“Jangan Buka Jendela Itu, Aghnia”
Hujan mengguyur atap rumah tua warisan nenek di Desa Kaloka, tempat Aghnia Ravelin mengasingkan diri sejak patah hati karena ditinggal tunangannya, Elvano, yang berselingkuh—lebih parahnya, dengan sahabatnya sendiri.
Aghnia butuh sendiri. Tidak ada sinyal di desa itu. Tidak ada siapa pun yang bisa mengganggunya. Hanya ada rumah besar yang sepi… dan jendela besar di lantai dua yang selalu terbuka sendiri setiap tengah malam.
Hari pertama, Aghnia pikir angin yang membukanya. Ia menutup dan menguncinya. Tapi malam itu, dentingan piano terdengar dari bawah. Piano tua yang bahkan belum disentuh sejak ia datang. Saat turun untuk memeriksa, tidak ada siapa pun. Tapi lagu itu… lagu yang dimainkan… adalah lagu pengiring dansa terakhir mereka—dia dan Elvano—sebelum lamaran.
Hari ketiga, ia mulai merasa lelah. Gelas di dapur berpindah. Cermin kamar ada bekas embun bertuliskan:
> “Aku menunggumu di jendela.”
Aghnia mulai menulis diari untuk menjaga kewarasannya. Tapi setiap pagi, tulisan-tulisan itu berubah menjadi surat patah hati dari Elvano, dengan kata-kata yang tak pernah ia tulis:
> "Maaf, aku tak pernah mencintaimu. Tapi aku ingin memilikimu... selamanya."
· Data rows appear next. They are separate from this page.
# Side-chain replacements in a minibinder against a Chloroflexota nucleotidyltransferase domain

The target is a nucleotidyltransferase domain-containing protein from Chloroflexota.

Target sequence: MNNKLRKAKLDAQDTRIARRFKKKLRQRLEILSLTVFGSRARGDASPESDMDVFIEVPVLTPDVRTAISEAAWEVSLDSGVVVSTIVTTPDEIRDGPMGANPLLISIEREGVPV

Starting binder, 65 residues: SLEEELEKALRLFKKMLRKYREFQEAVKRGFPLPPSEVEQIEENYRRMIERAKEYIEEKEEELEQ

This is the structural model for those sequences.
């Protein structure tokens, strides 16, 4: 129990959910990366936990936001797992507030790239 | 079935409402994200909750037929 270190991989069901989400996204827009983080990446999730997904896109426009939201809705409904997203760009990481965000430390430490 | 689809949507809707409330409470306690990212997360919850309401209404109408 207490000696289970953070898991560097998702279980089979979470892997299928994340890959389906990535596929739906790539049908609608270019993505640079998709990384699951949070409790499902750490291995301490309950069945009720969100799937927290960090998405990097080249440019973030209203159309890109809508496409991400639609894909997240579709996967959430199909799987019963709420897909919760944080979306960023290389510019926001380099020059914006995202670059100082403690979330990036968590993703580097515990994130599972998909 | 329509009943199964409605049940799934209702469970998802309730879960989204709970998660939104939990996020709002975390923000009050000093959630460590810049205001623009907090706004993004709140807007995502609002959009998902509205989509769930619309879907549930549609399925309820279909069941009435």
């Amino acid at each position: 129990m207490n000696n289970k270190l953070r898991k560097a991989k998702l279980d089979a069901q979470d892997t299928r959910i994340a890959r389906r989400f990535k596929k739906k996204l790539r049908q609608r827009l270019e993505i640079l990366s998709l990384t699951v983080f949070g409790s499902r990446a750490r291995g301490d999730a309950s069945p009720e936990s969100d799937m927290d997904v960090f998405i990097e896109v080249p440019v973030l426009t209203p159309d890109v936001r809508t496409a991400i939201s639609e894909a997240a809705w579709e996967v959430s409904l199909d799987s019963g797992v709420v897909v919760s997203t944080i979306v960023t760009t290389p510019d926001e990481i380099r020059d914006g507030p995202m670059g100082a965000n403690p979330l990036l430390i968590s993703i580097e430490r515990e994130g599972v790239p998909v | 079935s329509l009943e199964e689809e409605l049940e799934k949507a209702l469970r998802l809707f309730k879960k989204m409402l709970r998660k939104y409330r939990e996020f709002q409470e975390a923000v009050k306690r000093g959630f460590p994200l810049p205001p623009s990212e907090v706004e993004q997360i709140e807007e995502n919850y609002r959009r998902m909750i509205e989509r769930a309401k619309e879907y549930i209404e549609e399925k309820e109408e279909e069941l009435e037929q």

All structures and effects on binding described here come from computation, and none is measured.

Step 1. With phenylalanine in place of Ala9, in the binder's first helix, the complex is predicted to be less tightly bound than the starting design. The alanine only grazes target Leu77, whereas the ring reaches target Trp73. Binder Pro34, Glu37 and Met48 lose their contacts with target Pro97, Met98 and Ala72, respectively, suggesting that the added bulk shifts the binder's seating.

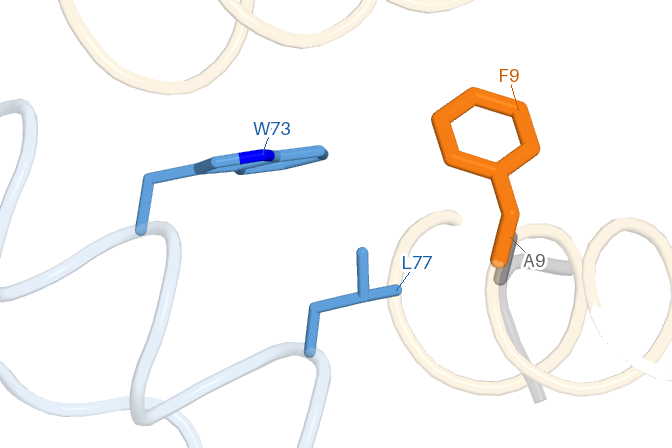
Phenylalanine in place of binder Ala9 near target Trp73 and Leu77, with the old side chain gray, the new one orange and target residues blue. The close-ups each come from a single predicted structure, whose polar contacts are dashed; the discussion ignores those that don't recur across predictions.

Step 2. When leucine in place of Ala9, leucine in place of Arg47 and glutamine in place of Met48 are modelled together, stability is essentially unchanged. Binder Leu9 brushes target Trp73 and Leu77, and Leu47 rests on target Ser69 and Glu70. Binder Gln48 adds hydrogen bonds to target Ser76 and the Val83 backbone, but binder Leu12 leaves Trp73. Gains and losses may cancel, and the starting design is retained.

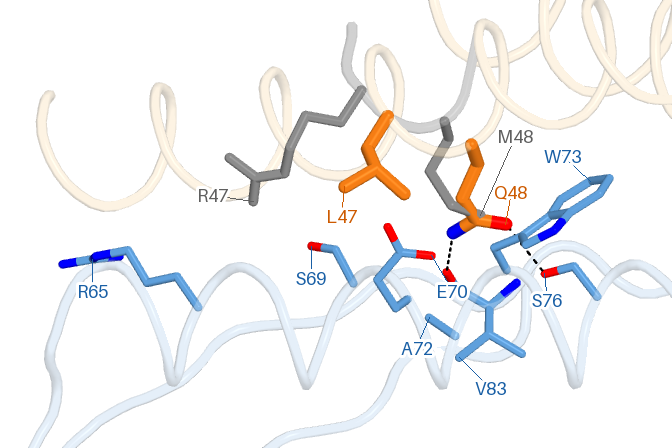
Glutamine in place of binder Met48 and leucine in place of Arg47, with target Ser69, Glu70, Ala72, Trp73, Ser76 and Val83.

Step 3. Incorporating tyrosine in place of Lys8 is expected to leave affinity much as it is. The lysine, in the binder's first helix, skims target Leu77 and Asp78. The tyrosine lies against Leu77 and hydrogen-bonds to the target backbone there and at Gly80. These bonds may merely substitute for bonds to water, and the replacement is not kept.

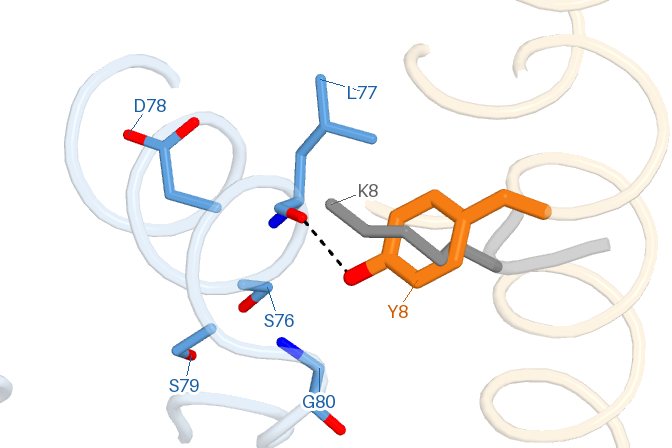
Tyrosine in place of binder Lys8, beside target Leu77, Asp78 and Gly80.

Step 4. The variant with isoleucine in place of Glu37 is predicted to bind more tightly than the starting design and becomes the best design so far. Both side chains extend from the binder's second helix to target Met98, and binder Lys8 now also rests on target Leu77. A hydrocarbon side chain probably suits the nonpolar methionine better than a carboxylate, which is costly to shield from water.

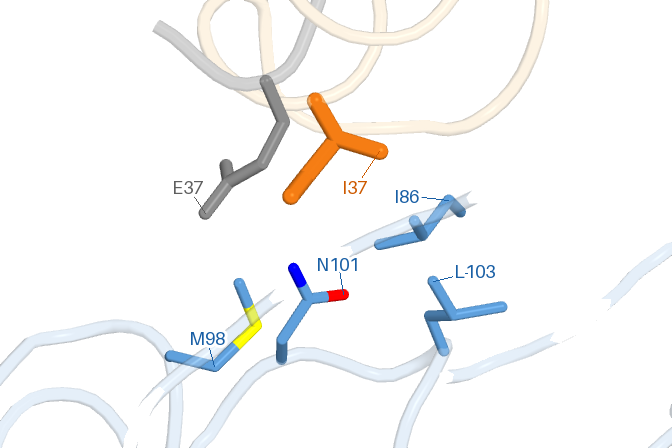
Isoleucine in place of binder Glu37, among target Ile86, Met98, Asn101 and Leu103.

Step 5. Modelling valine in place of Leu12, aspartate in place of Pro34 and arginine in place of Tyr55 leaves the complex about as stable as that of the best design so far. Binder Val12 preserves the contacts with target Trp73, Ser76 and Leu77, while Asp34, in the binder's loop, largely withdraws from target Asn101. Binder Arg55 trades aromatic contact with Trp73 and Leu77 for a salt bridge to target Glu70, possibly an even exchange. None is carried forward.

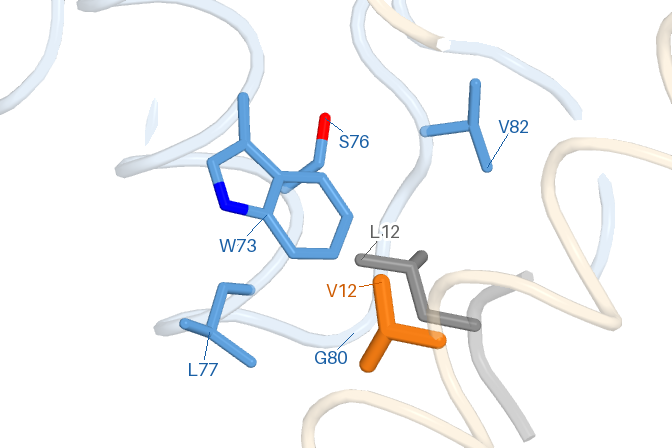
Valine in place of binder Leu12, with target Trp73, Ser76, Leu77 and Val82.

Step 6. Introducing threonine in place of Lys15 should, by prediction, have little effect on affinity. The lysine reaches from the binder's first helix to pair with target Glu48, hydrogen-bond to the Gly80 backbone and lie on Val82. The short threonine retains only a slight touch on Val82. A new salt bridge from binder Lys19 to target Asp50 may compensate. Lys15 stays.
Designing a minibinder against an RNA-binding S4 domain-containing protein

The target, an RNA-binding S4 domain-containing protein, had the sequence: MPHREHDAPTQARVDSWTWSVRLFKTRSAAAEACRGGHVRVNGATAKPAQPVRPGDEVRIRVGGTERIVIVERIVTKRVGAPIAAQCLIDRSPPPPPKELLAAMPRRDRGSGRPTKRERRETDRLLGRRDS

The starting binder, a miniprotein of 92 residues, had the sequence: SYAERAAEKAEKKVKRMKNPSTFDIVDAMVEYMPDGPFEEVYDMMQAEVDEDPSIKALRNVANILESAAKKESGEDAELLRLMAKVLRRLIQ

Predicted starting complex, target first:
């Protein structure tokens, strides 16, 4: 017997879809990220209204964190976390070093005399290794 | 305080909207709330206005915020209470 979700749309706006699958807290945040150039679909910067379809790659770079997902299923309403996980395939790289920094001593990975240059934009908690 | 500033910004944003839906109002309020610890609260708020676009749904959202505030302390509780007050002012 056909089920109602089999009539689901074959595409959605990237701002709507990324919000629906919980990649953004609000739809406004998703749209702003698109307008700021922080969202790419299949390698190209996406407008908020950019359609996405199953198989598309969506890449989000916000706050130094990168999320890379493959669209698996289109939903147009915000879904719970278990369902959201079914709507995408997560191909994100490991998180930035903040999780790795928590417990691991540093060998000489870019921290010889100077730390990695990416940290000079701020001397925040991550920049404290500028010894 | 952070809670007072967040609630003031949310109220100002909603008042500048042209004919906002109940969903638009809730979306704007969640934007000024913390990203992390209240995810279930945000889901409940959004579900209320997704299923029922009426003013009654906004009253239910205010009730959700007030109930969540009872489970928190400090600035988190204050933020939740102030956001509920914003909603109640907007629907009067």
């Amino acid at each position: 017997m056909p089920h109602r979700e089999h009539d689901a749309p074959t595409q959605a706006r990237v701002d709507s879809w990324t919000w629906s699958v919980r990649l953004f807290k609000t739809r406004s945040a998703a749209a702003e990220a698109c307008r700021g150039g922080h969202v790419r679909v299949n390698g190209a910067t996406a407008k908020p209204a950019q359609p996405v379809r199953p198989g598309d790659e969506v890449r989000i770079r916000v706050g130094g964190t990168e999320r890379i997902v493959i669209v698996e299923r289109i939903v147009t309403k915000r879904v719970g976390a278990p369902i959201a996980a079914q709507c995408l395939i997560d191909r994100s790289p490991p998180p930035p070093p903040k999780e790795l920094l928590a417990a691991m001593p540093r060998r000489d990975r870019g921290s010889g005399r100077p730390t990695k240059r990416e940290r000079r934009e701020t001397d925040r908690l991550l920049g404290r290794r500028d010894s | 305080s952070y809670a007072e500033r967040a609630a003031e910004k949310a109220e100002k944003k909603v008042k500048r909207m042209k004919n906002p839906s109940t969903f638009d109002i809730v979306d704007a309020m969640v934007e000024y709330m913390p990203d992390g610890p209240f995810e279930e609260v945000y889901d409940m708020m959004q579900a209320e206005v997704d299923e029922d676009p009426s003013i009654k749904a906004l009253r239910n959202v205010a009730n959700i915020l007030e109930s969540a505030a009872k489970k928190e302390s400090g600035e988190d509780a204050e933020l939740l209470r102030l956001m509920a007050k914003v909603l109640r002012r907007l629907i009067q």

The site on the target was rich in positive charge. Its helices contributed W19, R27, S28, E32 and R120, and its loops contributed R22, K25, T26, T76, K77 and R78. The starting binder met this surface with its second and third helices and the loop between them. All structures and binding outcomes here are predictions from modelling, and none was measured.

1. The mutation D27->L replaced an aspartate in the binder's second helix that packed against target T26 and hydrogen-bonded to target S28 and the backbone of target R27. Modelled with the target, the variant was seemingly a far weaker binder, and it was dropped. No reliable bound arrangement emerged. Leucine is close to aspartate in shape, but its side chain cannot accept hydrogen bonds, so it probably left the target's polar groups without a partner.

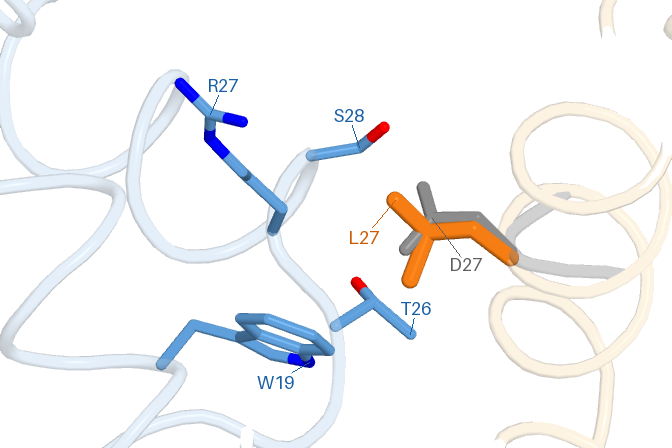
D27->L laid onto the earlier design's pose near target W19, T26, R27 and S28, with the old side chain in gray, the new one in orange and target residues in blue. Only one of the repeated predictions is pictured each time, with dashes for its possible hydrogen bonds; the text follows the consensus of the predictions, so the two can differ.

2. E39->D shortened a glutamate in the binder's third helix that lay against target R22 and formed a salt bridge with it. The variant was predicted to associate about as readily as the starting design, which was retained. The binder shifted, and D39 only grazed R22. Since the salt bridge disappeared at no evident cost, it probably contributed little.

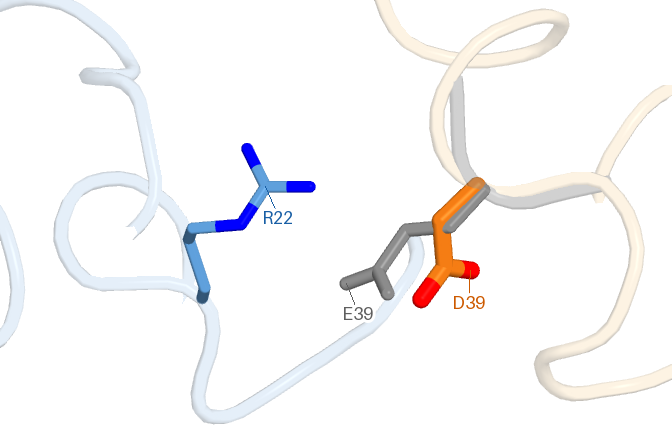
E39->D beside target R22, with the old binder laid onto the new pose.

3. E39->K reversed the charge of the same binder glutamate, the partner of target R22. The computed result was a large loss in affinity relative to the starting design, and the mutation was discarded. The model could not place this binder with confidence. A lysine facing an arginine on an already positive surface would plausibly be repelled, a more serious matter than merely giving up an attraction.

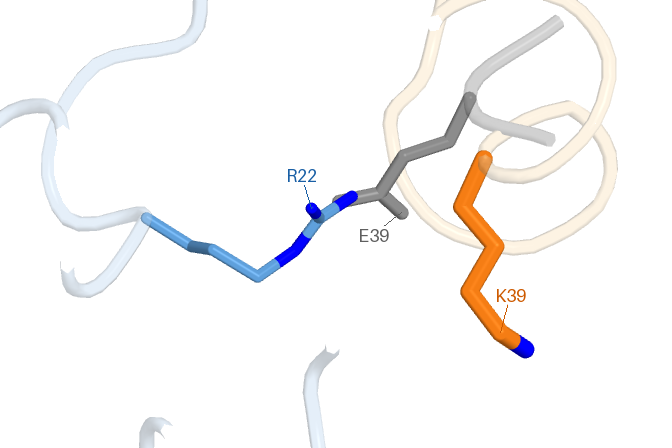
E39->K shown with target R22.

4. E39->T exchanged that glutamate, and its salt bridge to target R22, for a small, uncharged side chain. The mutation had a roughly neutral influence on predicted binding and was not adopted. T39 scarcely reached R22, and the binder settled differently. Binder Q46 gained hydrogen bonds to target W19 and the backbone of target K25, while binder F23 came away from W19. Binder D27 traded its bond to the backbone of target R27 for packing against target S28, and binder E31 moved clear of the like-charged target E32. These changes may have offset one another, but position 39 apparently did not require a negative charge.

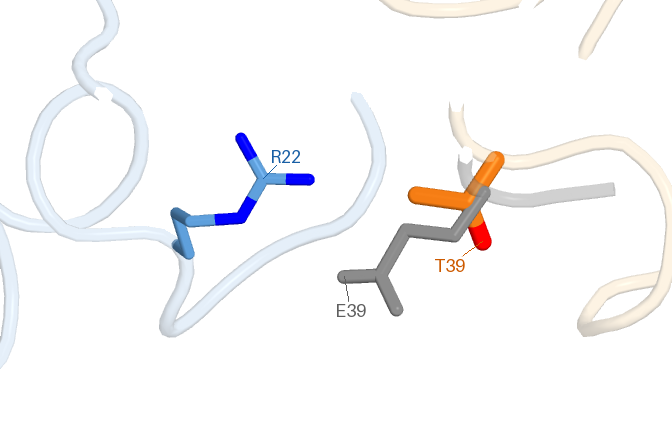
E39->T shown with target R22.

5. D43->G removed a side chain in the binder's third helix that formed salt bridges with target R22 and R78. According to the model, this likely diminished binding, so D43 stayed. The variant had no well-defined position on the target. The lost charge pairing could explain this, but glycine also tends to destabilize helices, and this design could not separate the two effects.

Malam kelima, Aghnia bangun karena suara ketukan halus di jendela lantai dua. Jendela itu terkunci rapat sebelumnya. Tapi kini, terbuka lebar… dan di luar, di bawah cahaya bulan, berdiri sosok mirip Elvano. Tapi bukan Elvano. Wajahnya putih pasi, bola matanya hitam legam, dan senyumnya… senyum yang terlalu lebar untuk disebut manusia.
Dia melambai perlahan.
> “Aghnia… bukakan untukku…”
Ketika Aghnia berbalik, cermin di kamarnya menampilkan bayangan lain: ia berdiri berdua. Tapi di dunia nyata, ia sendirian.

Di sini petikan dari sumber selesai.